轉身正準備同詢問鄭吉之時,外頭突然有人闖入,慌張大喊道:“大人,出事了!馮義被人劫走了!”
“什麼?”
剛被裴言的凶殘操作嚇得失魂的鄭吉猛跳起來,一身肥肉都抖了抖,兩眼一翻,徹底暈了過去。
馮義被劫,大牢裡還死了不少獄卒,此事更是在雲州激起了不小的水花。
百姓們氣憤填膺地向太守討伐,甚至有人當街痛罵太守府一群酒囊飯袋,連個犯人都看不住。
禍不單行,馮義越獄的第二日,雲山傳來消息,京城派來剿匪的欽差因為急功近利,導致手下一百多名士兵慘死匪徒之手,而他至今亦生死不明。
扶薑從店小二口中得知此事,裴言剛好帶著消息前來迎風客棧,不過他知道的情況,遠比外麵傳言得要慘烈得多。

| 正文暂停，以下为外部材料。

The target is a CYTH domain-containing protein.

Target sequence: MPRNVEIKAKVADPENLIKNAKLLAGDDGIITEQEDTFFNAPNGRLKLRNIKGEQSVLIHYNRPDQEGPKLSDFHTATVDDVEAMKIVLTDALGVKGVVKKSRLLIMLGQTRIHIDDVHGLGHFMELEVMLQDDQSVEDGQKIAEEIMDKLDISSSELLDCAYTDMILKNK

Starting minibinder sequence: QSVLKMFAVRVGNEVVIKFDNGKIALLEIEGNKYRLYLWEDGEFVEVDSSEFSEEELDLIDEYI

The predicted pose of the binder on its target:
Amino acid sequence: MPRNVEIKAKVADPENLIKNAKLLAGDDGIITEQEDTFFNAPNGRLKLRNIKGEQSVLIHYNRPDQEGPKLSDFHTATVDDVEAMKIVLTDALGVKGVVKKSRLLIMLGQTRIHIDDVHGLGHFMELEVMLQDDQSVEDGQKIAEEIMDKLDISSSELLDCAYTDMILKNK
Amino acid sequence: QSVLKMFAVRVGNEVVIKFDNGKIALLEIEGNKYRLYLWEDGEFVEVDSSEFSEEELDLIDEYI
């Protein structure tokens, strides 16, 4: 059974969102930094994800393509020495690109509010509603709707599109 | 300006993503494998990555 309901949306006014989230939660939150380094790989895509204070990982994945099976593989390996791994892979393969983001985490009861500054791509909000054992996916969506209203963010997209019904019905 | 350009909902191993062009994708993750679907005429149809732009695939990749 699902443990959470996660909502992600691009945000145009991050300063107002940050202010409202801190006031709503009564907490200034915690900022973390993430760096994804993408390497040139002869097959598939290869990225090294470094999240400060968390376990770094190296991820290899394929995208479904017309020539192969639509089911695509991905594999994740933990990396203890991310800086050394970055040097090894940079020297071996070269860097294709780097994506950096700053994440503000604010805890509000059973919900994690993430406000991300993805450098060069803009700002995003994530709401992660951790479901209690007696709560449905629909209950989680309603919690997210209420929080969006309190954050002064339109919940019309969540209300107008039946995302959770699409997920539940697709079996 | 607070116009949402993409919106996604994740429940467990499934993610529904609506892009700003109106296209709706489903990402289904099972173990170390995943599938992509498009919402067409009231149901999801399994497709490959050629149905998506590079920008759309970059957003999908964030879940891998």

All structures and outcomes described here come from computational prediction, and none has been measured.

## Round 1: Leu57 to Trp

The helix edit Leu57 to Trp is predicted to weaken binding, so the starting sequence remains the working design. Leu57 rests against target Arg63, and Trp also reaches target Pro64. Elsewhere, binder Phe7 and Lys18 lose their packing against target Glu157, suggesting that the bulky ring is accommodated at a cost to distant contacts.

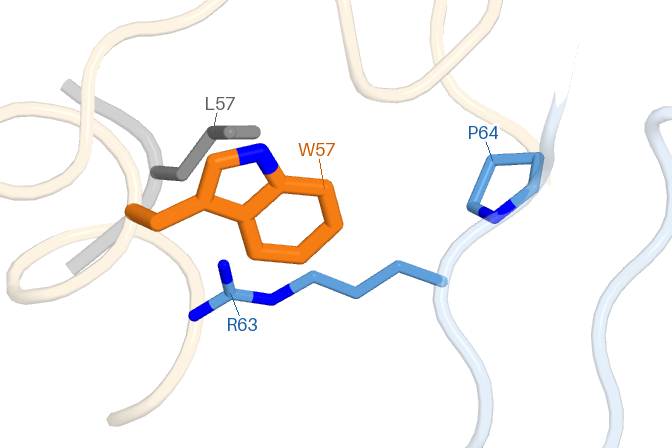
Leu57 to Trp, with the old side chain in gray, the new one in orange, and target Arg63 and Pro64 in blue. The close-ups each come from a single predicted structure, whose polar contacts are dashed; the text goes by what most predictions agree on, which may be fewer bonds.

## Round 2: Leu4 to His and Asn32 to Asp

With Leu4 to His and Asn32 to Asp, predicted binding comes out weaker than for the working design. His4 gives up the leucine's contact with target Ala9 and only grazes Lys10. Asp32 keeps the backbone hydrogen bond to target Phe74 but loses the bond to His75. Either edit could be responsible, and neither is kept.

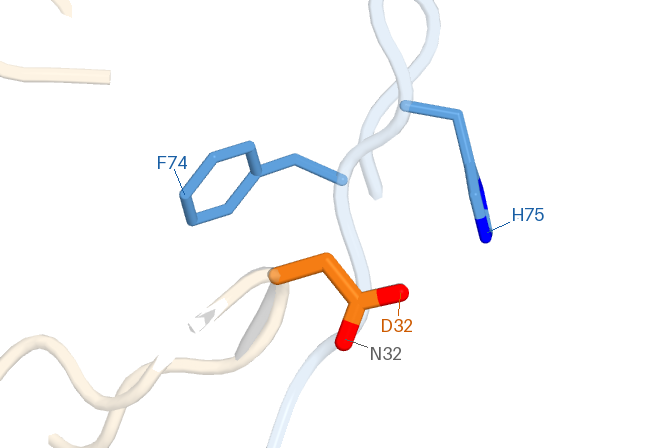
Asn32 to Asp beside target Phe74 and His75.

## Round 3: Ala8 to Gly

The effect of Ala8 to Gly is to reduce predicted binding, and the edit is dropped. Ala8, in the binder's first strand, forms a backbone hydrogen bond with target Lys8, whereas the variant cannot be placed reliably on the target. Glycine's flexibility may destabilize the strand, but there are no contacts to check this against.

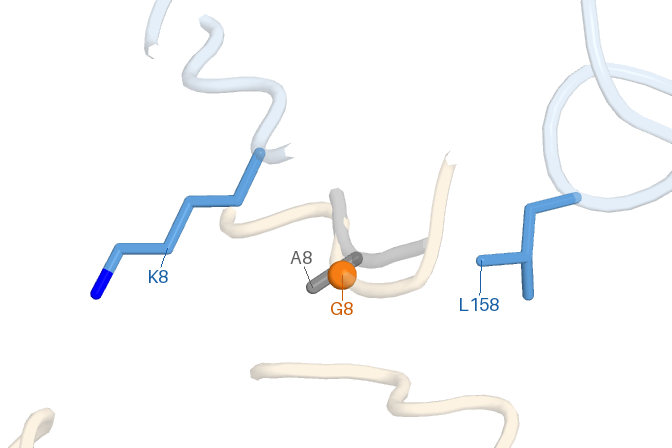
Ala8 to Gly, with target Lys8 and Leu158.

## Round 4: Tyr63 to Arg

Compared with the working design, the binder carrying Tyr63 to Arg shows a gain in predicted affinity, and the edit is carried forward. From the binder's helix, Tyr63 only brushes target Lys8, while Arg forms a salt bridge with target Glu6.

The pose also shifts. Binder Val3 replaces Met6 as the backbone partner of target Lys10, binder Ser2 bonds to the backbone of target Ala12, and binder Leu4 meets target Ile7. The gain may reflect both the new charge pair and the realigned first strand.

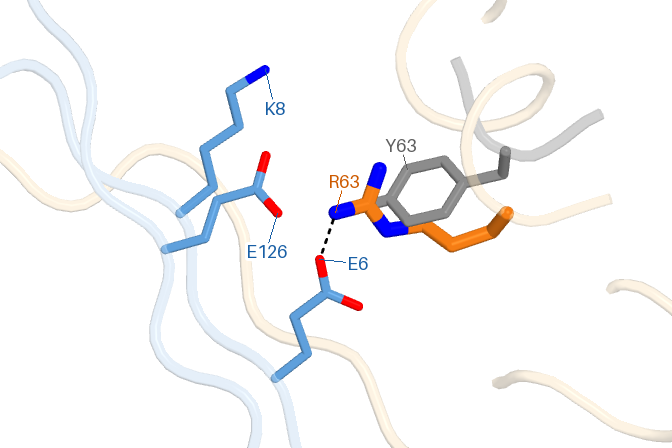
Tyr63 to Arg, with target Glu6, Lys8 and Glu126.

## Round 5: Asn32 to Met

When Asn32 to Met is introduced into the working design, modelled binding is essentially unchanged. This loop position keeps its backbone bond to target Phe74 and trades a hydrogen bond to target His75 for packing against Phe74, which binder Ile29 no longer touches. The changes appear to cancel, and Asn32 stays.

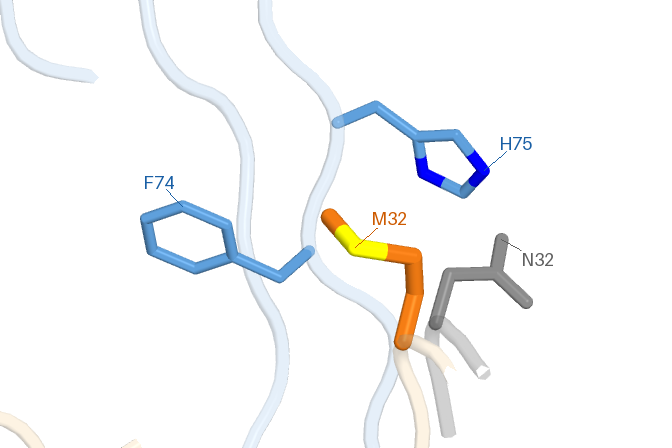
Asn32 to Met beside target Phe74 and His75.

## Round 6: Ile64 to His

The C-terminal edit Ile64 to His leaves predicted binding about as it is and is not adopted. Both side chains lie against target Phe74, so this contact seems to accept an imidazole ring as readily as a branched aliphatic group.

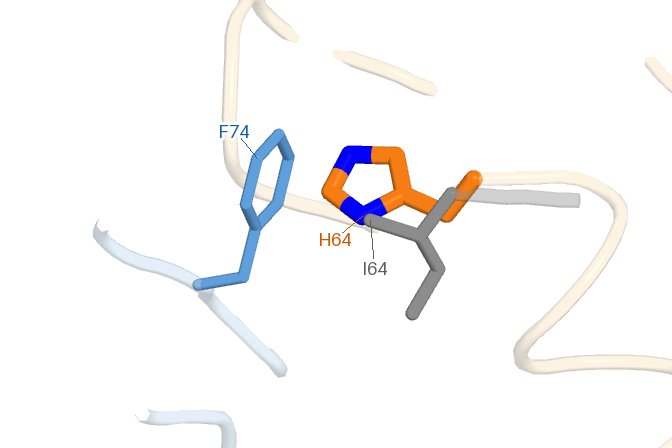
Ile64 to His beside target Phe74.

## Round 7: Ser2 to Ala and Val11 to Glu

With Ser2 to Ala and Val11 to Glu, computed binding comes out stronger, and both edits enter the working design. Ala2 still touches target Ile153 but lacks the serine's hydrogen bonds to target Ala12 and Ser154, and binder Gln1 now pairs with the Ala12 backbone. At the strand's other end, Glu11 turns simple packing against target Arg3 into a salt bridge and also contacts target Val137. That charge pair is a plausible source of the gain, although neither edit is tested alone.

“五日前,秦晏與雲州總督裘安帶兵夜襲雲山青龍寨,裘安正麵迎敵,秦晏繞後突襲。但秦晏突然轉變了路線,不僅沒有及時支援裘安,還帶著手下一百多人深入青龍寨,結果中了對方的埋伏,全軍覆沒。”
扶薑眸光微沉,篤定道:“秦晏不可能這麼做。”
為了活命,他在秦府忍辱負重多年,耐力非常人可比?他又怎麼可能貪功急利,不僅枉顧軍令,還自作主張,自以為是地帶著手下去送死?
裴言對秦晏的人品不置一詞。
“那一戰損失慘重,裘安遍尋秦晏的蹤跡無果,才不得不把情況報回雲州。如今外麵對秦晏的風評十分不利,不管你想找他做什麼,我勸你還是離他遠一點,以免受他連累。”
“剿匪大軍駐紮在何處?”
“雲山東南處的小山坳裡。”裴言忍不住追問,“你不會還打算過去吧?”
扶薑平靜道:“我必須去。”
不是為了秦晏,也是為了桑柘。
那晚馮義告訴她,桑柘就藏在雲山青龍寨內。如今馮義被劫,扶薑懷疑,極有可能是鐘離越的人下的手,她必須趕在對方的前麵找到桑柘。
隻是如今多了一個任務——找到秦晏,不論死活。
裴言攔不住她,隻能道:“若你非去不可,我也必須跟你去。”
扶薑十分爽快地應下,隻是等裴言調兵過來,他們二人卻已經不見蹤影。
看著空蕩蕩的廂房,裴言氣得狠狠地踹了門框一腳,罵道:“肯定是那個心腸歹毒的小奴隸把薑薑拐走了!”
侍衛訥訥問:“小將軍,那我們還去嗎?”
裴言瞪他,“當然要去!那可是匪窩,薑薑出事了誰負責?”
不止因為他喜歡扶薑,還因為扶薑是西梁留在大晟的質子,自然不能有半點閃失。
裴言氣衝衝地帶著人殺向雲山之時,一輛馬車也悄悄地從迎風客棧後門離開。
馮義被五花大綁,目光放肆地掃視著對麵的魏貞,惹來對方一記嬌瞪,反而笑得分外狂肆。
魏瀾熟視無睹,冷聲問道:“馮義,你知道騙我有什麼後果嗎?”
馮義靠在車廂上,聲音嘶啞:“王爺放心,那小子對我來說沒什麼用,若能拿他跟您換點好處,我自然是巴不得。”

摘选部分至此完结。